In materia di onere della prova (art.2697 c.c.) vale la pena qui rammentare che costituisce principio consolidato della giurisprudenza della S.C.di Cassazione che “ se è vero che, in tema di accertamento delle imposte sui redditi, spetta all’Amministrazione Finanziaria – tra i generali principi che governano l’onere della prova – dimostrare l’esistenza dei fatti costitutivi della maggiore pretesa tributaria azionata, fornendo quindi la prova di elementi e circostanze a suo avviso rivelatrici dell’esistenza di un maggior imponibile, è altrettanto vero -però- che il contribuente il quale intenda contestare la capacità dimostrativa di quei fatti, oppure sostenere l’esistenza di circostanze modificative o estintive dei medesimi, deve a sua volta dimostrare gli elementi sui quali le sue eccezioni si fondano”Cass.civ., sez. I^, 11/10/1997, n. 9894 ).
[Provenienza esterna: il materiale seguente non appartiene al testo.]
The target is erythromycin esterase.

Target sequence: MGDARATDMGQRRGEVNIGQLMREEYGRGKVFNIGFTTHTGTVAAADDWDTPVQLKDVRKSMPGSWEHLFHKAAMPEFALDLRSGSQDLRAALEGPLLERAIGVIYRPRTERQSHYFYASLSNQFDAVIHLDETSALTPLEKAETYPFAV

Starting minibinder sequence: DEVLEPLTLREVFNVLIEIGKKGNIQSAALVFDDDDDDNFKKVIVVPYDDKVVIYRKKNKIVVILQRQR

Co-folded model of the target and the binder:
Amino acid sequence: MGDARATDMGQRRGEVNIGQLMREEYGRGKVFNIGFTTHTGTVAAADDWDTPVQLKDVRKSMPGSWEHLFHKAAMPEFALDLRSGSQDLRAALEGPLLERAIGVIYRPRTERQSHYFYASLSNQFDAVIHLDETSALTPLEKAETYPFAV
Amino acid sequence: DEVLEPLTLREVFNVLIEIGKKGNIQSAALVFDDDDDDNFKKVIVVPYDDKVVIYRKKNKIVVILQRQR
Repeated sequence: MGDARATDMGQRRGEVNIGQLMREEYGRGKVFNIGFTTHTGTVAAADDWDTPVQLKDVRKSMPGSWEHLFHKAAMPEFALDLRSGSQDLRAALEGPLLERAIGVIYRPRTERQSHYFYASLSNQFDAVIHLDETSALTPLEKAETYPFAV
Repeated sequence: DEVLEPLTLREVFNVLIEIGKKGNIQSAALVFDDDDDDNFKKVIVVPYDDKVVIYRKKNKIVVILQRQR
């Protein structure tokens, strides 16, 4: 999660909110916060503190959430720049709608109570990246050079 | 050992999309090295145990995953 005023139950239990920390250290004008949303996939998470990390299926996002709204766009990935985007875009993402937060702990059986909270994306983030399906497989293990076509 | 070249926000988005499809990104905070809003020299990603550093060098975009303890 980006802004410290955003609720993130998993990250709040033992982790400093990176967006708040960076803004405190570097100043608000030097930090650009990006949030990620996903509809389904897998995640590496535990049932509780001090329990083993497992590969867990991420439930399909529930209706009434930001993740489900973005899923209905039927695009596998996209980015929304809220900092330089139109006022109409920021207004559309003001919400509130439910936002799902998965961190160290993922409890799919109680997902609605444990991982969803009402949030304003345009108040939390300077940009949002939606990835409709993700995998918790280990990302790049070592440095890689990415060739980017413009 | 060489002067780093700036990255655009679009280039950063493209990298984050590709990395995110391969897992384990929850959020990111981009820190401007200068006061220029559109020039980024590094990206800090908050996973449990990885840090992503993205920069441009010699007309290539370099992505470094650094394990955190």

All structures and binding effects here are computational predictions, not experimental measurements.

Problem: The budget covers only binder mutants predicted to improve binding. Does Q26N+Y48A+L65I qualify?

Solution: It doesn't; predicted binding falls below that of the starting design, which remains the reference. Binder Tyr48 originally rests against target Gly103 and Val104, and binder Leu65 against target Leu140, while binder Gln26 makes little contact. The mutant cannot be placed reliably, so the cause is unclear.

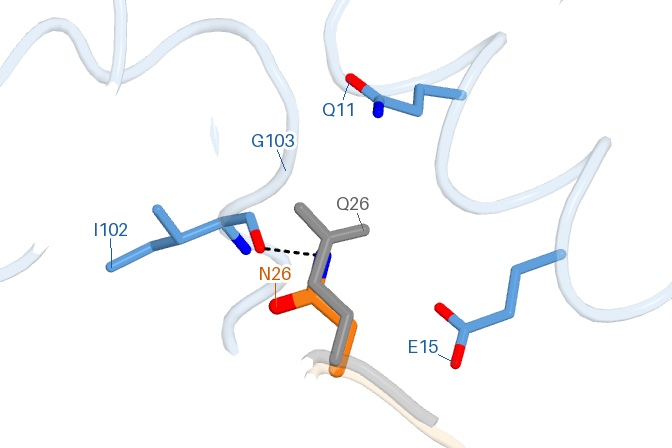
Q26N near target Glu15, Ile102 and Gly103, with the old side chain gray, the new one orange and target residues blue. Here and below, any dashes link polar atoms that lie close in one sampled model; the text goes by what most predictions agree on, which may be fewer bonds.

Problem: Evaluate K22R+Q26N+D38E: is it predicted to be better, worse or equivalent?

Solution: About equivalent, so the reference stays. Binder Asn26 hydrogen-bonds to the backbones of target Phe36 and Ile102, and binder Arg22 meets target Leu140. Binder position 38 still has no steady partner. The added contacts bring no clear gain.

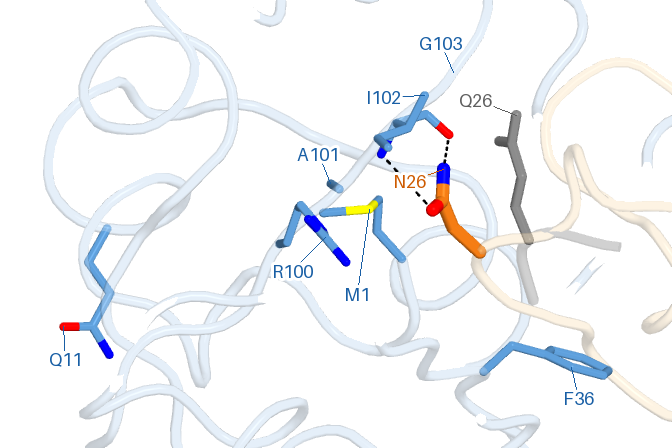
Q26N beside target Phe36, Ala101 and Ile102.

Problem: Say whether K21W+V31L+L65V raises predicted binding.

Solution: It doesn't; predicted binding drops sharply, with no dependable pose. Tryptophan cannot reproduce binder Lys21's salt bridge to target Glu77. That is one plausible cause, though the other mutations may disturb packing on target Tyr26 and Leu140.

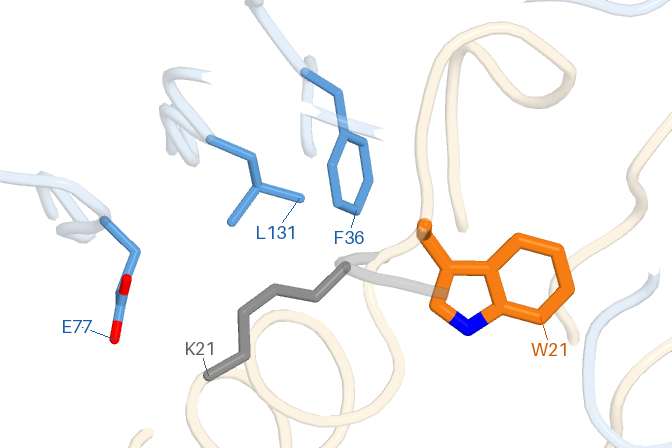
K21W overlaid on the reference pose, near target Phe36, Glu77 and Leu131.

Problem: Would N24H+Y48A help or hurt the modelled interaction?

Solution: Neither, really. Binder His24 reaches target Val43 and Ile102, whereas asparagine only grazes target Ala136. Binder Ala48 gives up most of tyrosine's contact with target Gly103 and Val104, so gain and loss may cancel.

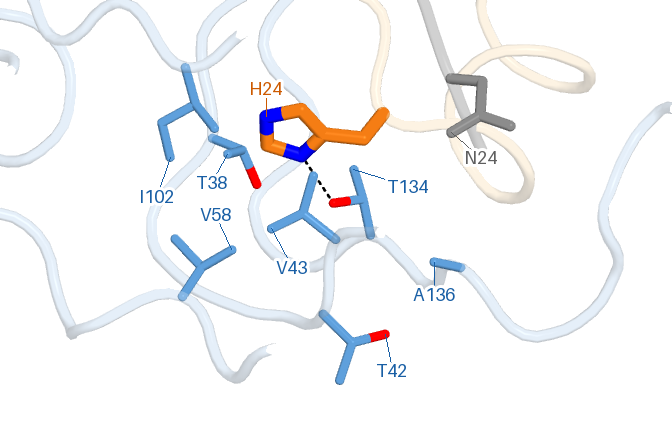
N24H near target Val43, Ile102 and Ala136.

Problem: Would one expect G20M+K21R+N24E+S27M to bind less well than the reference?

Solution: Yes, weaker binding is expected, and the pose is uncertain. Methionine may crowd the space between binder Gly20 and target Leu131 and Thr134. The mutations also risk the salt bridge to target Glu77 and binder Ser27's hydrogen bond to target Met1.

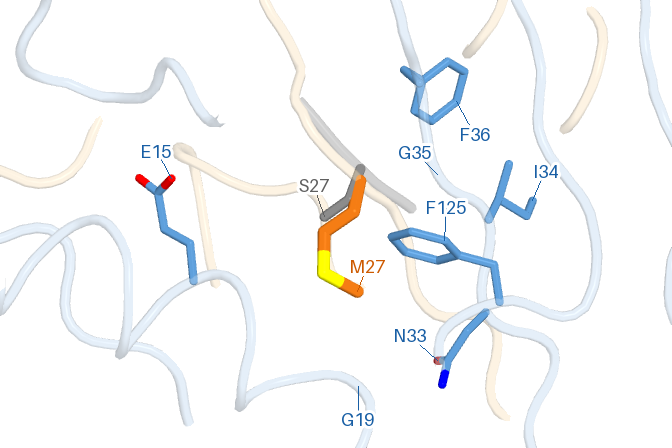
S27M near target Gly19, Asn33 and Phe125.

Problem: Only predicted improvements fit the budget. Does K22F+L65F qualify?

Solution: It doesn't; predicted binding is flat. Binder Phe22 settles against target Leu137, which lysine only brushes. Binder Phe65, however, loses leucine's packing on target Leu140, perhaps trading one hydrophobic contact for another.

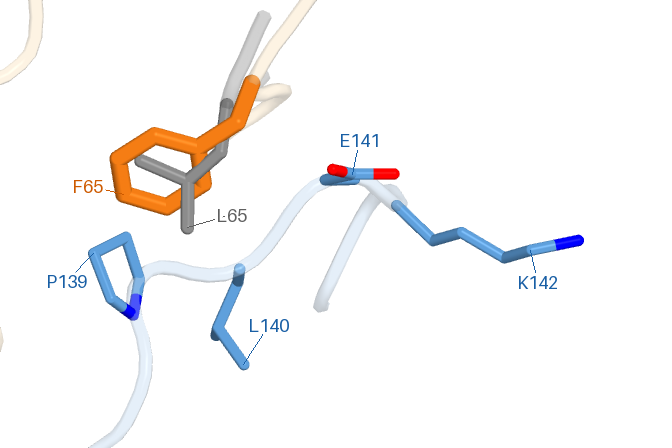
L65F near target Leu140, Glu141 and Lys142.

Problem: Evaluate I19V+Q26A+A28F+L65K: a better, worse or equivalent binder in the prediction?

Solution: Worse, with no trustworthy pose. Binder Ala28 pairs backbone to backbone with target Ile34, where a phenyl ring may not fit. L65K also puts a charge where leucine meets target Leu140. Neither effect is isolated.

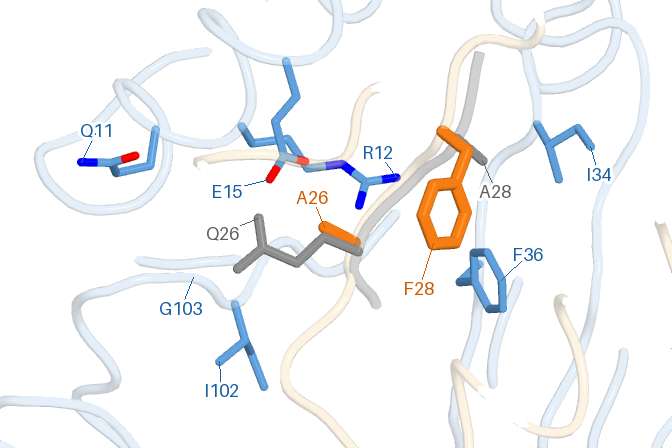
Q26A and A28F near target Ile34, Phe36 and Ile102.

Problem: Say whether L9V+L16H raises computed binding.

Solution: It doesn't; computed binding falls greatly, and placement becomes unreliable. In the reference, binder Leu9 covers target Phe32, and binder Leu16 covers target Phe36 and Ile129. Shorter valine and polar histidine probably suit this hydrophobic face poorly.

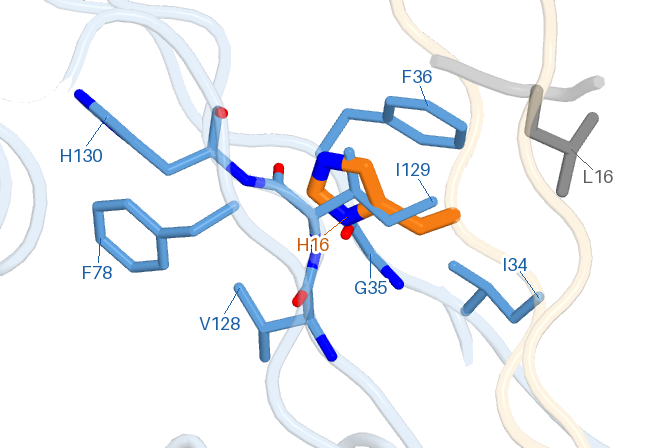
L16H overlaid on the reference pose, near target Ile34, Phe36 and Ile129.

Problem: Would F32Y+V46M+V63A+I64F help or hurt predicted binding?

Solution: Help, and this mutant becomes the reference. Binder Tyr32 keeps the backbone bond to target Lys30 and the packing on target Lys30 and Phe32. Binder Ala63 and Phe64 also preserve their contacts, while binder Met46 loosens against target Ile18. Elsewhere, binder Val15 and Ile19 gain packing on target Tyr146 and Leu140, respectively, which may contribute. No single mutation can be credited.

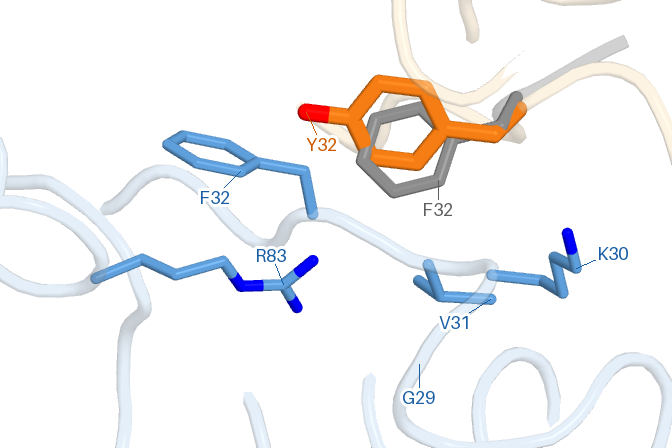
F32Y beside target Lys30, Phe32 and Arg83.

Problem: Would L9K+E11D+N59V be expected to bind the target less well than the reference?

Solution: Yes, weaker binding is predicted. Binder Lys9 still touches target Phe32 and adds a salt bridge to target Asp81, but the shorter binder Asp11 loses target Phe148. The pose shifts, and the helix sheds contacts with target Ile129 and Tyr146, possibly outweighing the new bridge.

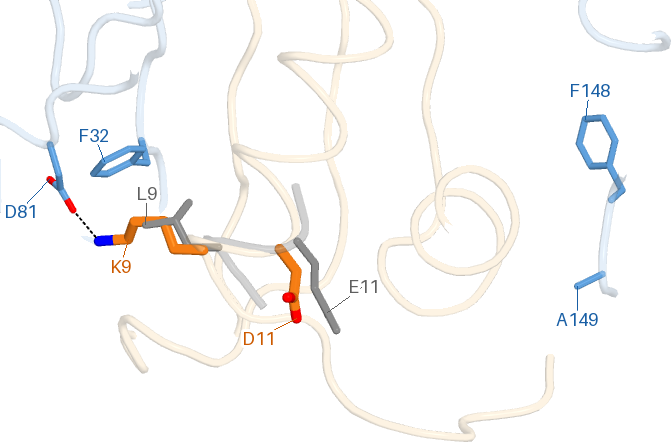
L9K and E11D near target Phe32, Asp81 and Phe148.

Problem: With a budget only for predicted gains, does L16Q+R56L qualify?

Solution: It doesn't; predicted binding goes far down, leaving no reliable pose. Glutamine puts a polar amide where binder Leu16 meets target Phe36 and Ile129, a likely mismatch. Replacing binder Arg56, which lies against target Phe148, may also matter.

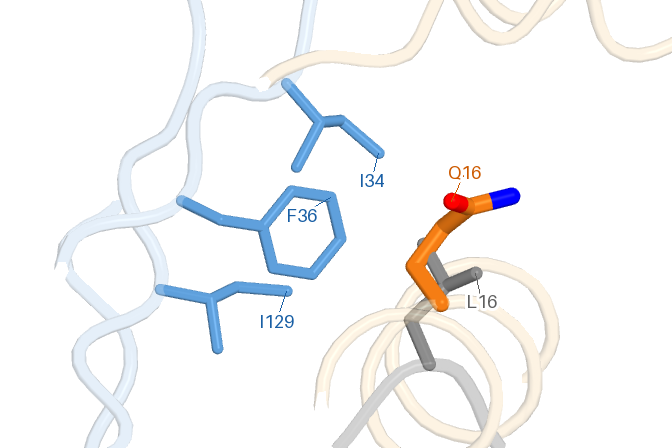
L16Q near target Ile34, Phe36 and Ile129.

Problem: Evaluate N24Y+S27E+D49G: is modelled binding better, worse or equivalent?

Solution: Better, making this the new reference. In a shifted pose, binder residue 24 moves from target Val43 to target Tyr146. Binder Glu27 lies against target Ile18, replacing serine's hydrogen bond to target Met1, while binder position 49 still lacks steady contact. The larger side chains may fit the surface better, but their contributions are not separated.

E’ utile, al riguardo, evidenziare che il principio in base al quale colui che ha posto in essere un comportamento antieconomico ha l’onere di fornire una giustificazione razionale della propria scelta, trova conferma, nel campo delle imposte dirette, nella disposizione di legge secondo cui”sono inopponibili all’Amministrazione finanziaria gli atti, i fatti e i negozi, anche collegati tra loro, privi di valide ragioni economiche, dirette ad aggirare obblighi o divieti previsti dall’ordinamento tributario”( articolo 37-bis del Dpr n.600/73).
Pertanto, è onere del contribuente motivare le scelte che non sono i linea con i criteri di gestione economica della propria attività, ovvero quelle scelte che appaiono incomprensibili in base ai normali criteri di valutazione.



Avv. Geremia Rendine
(già Dirigente Capo Area Controllo dell’Agenzia delle Entrate ,
Ufficio di Bari 1 e Bari 2, attualmente in pensione
)




  1. Nota :
    Cass. sentenza n.14428 dep. 08/07/2005, n.10802/2002, n.7680/2002, n.7484/2002, n.6337/2002, n.11645/2001,n.1821/2001.